Oh, and you know what else? I hate that I’m doing this stupid class because I want to lose weight and look better and more in line with that ideal version of womanhood thing. I need to exercise so I don’t die of Type II diabetes the way my nonna did, yes. But really I’m doing it because I’m unhappy with my body’s appearance and I have a stupid need to be perceived as desirable by the rest of the world, and of course women who wear my size of pants can’t ever be attractive, right? And so there I am at Latin Dance Aerobics on Tuesdays at 4:30, cursing myself for caring about what I look like, cursing myself for paying actual money and spending actual time in something I don’t enjoy, all because I want to look hotter than I do. That feels so pathetic. I feel like a terrible feminist and a terrible person for caring. Maybe if I were better at the class it wouldn’t be such a big deal, but…and I just figured this out right this second as I was typing…doing this class where I feel incompetent and ugly feels like punishment. Bellydance is what I do because I am awesome and I love to dance; Latin Dance Aerobics is all about mortifying my flesh.

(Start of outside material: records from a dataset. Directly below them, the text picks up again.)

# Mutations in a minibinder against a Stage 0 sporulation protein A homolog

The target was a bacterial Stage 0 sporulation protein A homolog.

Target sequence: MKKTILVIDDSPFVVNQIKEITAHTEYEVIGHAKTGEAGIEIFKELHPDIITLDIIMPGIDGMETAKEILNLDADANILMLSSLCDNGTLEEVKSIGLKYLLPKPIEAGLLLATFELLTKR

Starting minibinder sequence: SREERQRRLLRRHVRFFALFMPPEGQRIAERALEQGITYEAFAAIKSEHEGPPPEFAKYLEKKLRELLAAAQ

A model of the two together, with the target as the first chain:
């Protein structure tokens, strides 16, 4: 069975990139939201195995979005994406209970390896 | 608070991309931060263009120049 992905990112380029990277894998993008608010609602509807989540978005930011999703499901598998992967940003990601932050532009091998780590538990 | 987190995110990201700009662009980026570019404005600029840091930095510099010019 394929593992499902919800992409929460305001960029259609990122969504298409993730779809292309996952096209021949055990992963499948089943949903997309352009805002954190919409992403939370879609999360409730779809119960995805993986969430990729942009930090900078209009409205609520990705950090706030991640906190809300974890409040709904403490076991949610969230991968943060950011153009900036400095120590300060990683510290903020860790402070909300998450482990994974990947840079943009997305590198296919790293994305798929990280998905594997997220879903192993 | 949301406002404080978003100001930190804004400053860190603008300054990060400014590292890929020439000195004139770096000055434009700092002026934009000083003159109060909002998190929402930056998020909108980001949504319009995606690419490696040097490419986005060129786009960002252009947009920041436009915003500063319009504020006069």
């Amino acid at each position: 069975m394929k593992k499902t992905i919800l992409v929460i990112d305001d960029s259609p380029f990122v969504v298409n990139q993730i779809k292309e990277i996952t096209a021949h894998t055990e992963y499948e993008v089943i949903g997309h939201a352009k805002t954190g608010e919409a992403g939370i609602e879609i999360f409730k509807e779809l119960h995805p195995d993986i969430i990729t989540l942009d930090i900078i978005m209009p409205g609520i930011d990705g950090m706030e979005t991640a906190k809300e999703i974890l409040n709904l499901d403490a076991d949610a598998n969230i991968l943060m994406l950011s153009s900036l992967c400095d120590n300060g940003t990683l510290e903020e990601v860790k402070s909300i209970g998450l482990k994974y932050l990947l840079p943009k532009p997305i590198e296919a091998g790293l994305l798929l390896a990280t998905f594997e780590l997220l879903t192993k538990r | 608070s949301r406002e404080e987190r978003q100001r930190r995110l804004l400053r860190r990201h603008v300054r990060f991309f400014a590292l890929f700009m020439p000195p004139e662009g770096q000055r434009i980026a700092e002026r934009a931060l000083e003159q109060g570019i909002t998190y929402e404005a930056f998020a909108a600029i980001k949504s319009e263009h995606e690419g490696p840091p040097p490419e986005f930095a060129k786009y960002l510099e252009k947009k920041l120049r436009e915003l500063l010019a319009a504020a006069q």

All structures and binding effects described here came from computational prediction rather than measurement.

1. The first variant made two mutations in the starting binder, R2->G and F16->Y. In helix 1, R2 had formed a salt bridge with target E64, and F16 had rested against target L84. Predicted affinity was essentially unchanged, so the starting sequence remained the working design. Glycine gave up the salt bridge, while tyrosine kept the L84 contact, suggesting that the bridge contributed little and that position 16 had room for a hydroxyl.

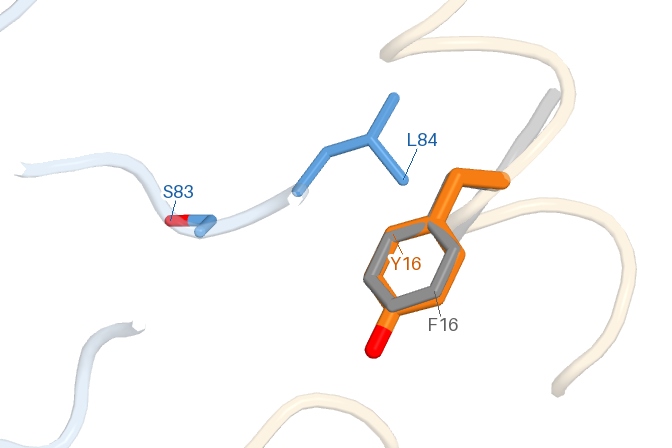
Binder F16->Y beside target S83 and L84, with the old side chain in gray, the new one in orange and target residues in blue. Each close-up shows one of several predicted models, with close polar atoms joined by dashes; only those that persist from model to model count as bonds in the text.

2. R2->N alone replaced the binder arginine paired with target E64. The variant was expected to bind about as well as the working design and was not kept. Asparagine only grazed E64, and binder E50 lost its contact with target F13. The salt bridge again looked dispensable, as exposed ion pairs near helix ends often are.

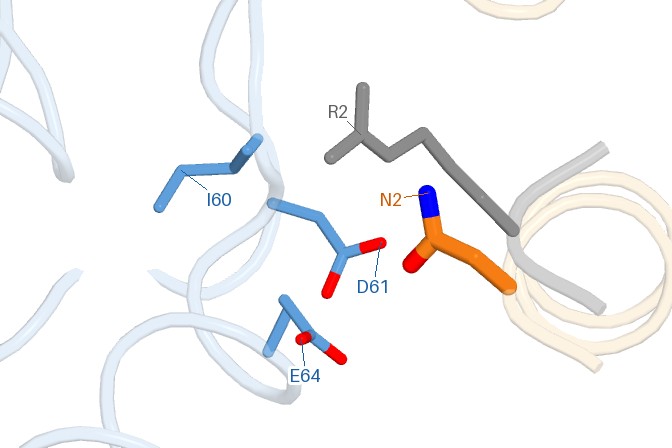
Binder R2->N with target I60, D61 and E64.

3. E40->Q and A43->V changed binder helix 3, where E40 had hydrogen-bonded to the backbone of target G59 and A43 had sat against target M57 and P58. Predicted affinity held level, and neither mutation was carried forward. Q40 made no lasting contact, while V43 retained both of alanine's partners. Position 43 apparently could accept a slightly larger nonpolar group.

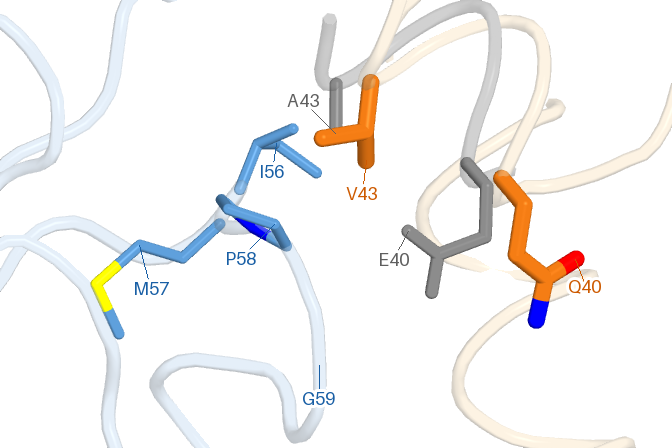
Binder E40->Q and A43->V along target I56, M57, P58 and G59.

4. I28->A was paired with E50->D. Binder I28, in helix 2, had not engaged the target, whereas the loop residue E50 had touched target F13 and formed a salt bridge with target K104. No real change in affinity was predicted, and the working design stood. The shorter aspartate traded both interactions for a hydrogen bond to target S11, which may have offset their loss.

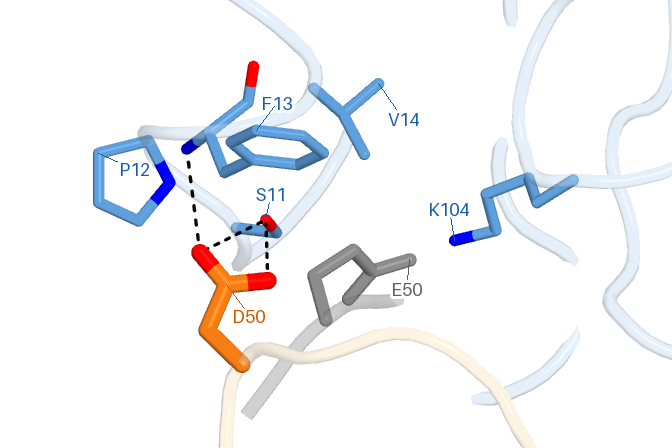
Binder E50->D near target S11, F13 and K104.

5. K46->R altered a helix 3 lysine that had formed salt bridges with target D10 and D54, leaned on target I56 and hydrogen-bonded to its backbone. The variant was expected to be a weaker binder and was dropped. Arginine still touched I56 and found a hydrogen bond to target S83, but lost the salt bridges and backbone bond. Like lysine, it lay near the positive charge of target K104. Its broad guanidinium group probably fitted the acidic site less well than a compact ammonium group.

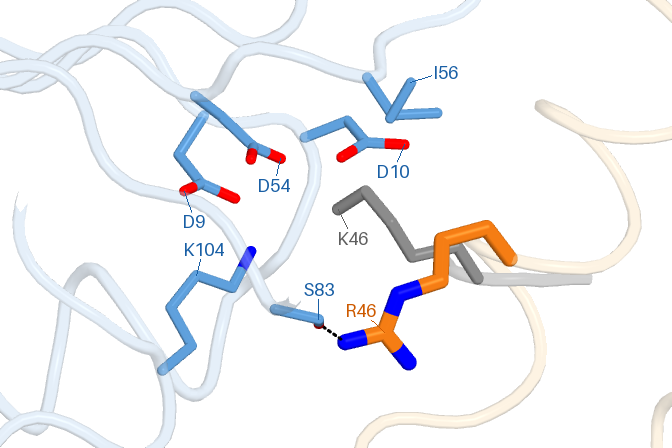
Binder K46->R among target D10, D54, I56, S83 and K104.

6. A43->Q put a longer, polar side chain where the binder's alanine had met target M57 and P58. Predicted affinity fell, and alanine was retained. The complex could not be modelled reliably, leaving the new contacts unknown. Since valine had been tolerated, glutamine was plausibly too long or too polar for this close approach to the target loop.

Pounding my head against the wall aside, I’m going to keep doing it for the next five weeks anyway. I imagine I will continue to hate it during those weeks and that I will roll my eyes harder and that I will still have a hard time doing the different kinds of crunches (although probably I will still be good at sitting in butterfly position and putting my forehead on the floor). I imagine I will continue to criticize Kristy! in my head when really, if I’m that freaked out about her teaching style, I should just talk to her about it. I will go and try and do my best and kind of hate myself for trying and hate myself even more for not trying harder and then it will be spring and maybe I can ride my bike more often and maybe even one day I’ll be able to do something simple like attend an exercise class without getting all bent out of shape about it.